Kate Kiefer joined the English department in 1979, coming from Ohio State and specializing in Composition and Rhetoric. She was hired to supervise the teaching of the newly implemented CO101 — to develop curriculum, provide professional development for GTAs who taught the course, coordinate with Steve Reid — then director of placement — about how many students should be placed into CO101, and meet with students who had questions about their placement.
Kiefer came with a B.A. in both English and Philosophy from the University of Dayton, as well as an M.A. and Ph.D in English from Ohio State University. She initially wanted to teach Philosophy, but it soon became clear to her that there were more teaching opportunities in English so chose to pursue that instead. It turned out to be the right choice, because as she says, “I loved the intensity of my graduate program, and I fell in love with teaching. I was so lucky to get a teaching position when I finished my dissertation at Ohio State, and I had a wonderful career at CSU.”
Kiefer played a key role in establishing the Writing Center the same year she came to CSU, 1979. She would go on to supervise the Writing Center until 2000, seeing a great increase in its responsibilities when CO101 was discontinued and all responsibility for preparing students to write at the college level was transferred onto the Writing Center. In addition to helping found the Writing Center, Kate also worked closely with Charles Smith through the 1980s to expand the presence of computers in the English Department and the Composition curriculum in particular.
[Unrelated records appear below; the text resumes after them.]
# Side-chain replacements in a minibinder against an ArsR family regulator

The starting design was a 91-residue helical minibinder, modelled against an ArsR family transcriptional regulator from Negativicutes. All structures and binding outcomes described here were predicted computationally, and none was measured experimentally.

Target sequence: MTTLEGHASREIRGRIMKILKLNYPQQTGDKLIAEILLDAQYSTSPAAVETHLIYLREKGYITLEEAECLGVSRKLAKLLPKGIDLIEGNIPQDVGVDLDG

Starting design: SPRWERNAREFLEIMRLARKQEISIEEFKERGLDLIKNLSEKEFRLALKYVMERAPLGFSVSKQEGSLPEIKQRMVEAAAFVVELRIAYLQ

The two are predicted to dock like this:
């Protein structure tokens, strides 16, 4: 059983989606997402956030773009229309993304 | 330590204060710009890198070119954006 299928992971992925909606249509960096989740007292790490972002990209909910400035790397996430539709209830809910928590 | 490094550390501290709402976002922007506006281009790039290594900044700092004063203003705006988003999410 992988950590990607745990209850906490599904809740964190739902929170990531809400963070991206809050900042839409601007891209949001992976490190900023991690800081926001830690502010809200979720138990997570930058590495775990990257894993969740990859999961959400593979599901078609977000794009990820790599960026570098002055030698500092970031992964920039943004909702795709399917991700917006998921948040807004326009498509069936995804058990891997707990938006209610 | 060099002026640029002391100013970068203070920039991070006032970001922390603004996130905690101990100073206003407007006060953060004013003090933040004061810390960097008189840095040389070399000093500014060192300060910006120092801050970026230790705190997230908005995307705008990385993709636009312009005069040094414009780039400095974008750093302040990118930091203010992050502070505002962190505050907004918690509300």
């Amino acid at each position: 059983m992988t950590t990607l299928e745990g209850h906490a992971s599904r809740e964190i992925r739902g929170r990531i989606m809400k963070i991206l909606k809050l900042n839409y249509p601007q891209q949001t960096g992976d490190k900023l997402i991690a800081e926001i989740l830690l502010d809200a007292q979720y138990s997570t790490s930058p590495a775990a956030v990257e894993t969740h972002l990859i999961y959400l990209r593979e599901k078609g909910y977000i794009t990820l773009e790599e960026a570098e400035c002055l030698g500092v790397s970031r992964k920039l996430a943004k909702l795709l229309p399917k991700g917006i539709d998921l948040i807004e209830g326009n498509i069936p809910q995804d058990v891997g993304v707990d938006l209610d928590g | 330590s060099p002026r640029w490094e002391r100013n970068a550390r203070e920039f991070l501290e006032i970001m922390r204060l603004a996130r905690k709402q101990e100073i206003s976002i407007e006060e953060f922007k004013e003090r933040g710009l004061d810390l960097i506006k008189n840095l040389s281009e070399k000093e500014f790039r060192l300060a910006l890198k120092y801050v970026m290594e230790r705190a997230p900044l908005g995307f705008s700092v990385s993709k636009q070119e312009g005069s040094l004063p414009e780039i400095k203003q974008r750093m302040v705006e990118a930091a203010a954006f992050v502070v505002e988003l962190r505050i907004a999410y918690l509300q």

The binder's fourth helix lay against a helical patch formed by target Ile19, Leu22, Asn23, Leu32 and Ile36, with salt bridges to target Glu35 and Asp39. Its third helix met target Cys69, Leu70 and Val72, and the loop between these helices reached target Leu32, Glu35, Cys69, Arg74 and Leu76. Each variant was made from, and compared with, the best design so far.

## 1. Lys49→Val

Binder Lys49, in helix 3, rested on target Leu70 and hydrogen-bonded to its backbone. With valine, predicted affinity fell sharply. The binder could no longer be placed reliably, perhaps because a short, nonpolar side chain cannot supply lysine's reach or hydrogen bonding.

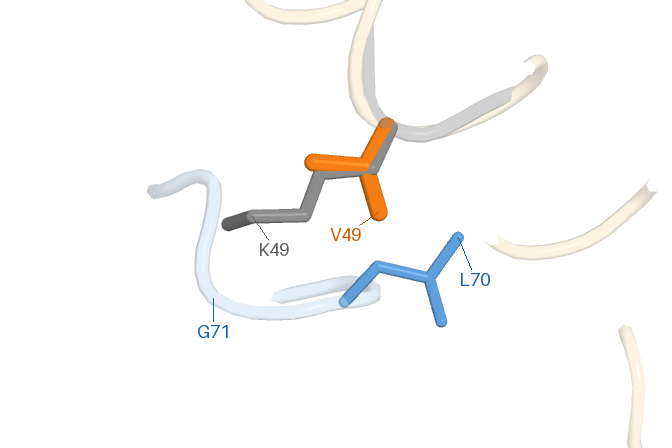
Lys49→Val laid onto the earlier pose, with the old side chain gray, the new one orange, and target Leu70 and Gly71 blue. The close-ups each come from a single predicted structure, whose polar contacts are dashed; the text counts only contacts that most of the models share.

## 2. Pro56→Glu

In 1981, Kiefer helped establish one of the first computer-supported writing labs at a university or college at CSU.
While at CSU, Kiefer was a composition/rhetoric specialist who taught graduate composition theory courses as well as undergraduate composition. She was particularly proud of courses she developed over the years: CO250 (which become CO300), CO301B, E302 (Reading Online), E603 (Computers and Writing), E605 (Reading/Writing Connections), and multiple versions of special topics courses. She developed her long-standing interest and expertise in computers and writing in the early 1980s when she co-founded Computers and Composition. She researched teaching in both physical and virtual computer contexts, resulting in the 1998 publication of Transitions (co-authored with Mike Palmquist and others), as well as publications in Effective Learning and Teaching of Writing and Computers and Composition. She pursued projects in WAC, especially researching commenting practices and professional development for teachers across the curriculum. Towards the end of her time at CSU, her work focused on studying complexity theory and the way in which reading, writing, and thinking can be considered complex adaptive systems.
CSU recognized Kate’s profound dedication to theory/pedagogy connections when, in 2003, she was named a University Distinguished Teaching Scholar. Prior to that she won an Excellence in Teaching Award (1988) and an Alumni Faculty Award (1985). In 2014, Kate Kiefer retired from CSU after 35 years. As a farewell, the department opted out of having everyone sign the traditional “good luck on your retirement” card and instead created an entire blog in her memory — very fitting, considering all she’s done to advance the field of computers and composition, and considering there was no way to fit all our appreciation and love for her into a single paper card.